Email Statements Constitute Protected Activity
In the proposed decision, the ALJ found that the email in question did not constitute protected activity because it implied that the new Human Resources Director was untrustworthy, which would necessarily disrupt her ability to productively engage with the CVE. In reaching this holding the ALJ applied the well-settled standard that, “Employee speech and conduct may lose statutory protection [when] found to be sufficiently opprobrious, flagrant, insulting, defamatory, insubordinate, or fraught with malice as to cause substantial disruption of or material interference in the workplace.” (See Rancho Santiago Community College District (1986) PERB Decision No. 602, p. 12 (Rancho Santiago).)

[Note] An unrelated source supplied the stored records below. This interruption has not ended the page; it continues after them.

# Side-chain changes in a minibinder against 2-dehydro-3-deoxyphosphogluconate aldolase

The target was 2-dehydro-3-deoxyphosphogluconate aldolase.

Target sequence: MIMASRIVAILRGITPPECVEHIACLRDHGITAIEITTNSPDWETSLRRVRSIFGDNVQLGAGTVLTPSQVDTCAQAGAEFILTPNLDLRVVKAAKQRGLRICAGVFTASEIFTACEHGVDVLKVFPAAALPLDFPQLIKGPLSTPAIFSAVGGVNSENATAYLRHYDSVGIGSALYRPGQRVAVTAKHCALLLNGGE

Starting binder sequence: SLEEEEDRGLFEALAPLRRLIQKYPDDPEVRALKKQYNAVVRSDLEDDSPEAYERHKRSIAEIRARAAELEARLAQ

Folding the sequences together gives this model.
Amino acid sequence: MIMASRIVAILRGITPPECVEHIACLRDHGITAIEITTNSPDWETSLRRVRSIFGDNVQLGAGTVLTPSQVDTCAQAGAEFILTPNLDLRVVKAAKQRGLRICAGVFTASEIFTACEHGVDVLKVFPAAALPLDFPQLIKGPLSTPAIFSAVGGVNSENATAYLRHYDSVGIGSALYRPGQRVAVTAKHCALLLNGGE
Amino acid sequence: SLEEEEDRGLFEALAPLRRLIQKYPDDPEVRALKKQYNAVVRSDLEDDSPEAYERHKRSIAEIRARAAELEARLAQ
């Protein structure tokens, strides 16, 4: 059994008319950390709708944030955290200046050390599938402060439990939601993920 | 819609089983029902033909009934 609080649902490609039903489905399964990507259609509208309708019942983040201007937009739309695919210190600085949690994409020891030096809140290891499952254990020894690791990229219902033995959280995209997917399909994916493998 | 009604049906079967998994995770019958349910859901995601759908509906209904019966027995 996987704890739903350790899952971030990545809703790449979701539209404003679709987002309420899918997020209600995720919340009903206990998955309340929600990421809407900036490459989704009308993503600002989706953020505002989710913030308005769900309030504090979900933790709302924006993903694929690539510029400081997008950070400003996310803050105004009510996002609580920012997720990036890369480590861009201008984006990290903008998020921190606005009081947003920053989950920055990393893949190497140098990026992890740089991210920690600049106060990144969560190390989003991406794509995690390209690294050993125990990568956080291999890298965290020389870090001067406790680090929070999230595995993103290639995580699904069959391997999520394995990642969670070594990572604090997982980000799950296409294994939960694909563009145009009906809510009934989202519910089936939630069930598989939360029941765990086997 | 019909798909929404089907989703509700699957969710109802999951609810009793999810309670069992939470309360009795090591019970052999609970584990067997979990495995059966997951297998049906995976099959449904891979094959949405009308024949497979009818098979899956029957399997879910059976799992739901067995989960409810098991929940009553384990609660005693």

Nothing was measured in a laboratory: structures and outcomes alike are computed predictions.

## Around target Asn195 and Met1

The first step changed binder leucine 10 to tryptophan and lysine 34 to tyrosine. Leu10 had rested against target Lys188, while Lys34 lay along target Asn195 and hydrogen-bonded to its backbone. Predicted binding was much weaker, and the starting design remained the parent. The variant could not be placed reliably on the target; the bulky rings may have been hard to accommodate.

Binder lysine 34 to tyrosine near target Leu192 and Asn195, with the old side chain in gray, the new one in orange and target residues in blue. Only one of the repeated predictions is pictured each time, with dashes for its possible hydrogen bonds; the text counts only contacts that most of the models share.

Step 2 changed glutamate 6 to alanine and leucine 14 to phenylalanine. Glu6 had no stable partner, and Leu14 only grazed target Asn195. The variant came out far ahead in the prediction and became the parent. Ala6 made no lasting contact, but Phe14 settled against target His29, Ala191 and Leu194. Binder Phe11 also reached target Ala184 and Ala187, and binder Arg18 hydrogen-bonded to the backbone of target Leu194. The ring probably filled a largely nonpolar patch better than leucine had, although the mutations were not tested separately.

In rejecting the ALJ’s finding, the Board noted that the traditional Rancho Santiago standard “may nonetheless fail to protect speech that is not maliciously false.” To avoid potential misapplication of the Rancho Santiago standard in cases where the content of employee speech is at issue, PERB clarified that speech related to matters of legitimate concern to employees is protected unless the speech (1) is demonstrably false and (2) the employee knew the speech was false or acted with reckless disregard for whether it was false. Here, PERB held that there was no evidence the statements in the email were false or that they were made with recklessness as to their potential falsity.
Use of District’s Email System
As an alternative ground for finding the e-mail unprotected, the ALJ held that the e-mail violated the District’s practice of allowing employees to send only short informational e-mails via its e-mail system. The Board also rejected this conclusion.
The Board noted that the ALJ’s proposed decision was issued before Napa Valley CCD (2018) PERB Decision No. 2563-E (“Napa Valley”) in which PERB adopted the National Labor Relations Board’s holding in Purple Communications, Inc. (2014) 361 NLRB No. 126. Here, the Board quickly rejected additional arguments from the district as to why PERB should not adopt Purple Communications. Applying the framework set forth in Napa Valley, the Board concluded that the District failed to demonstrate that any restrictions on employees’ non-business use of its e-mail system were justified by “special circumstances” and therefore necessary to maintain production or discipline.
- The Rancho Santiago standard (i.e., “opprobrious, flagrant, insulting,
defamatory, insubordinate, or fraught with malice”) was always very difficult to meet. This decision made it that much harder. To establish that an employee made a statement that is: 1) demonstrably false, and that (2) the employee knew the statement was false or acted with reckless disregard for whether it was false is going to be very difficult. Employers would be wise to keep this in mind.
- However, in my opinion, the use of this two-part test for falsity is intended to apply to employee speech designed to communicate with and/or elicit support from other employees, and not necessarily to workplace confrontations between an employee and employer. Indeed, this is the very distinction made by the NLRB in North West Rural Electric Cooperative, 366 NLRB No. 132 (2018), to which the Board cites in this decision. In that case, the NLRB it noted that, “It is well established that although employees are permitted some leeway for impulsive behavior when engaged in protected activity, this leeway is balanced against ‘an employer’s right to maintain order and respect.'” Although the standard is high, the NLRB affirmed that egregious or offensive conduct can cause protected activity to lose its protection. But the NLRB went on to note that these standards are “tailored to workplace confrontations with the employer” and not an employee’s communication with other employees.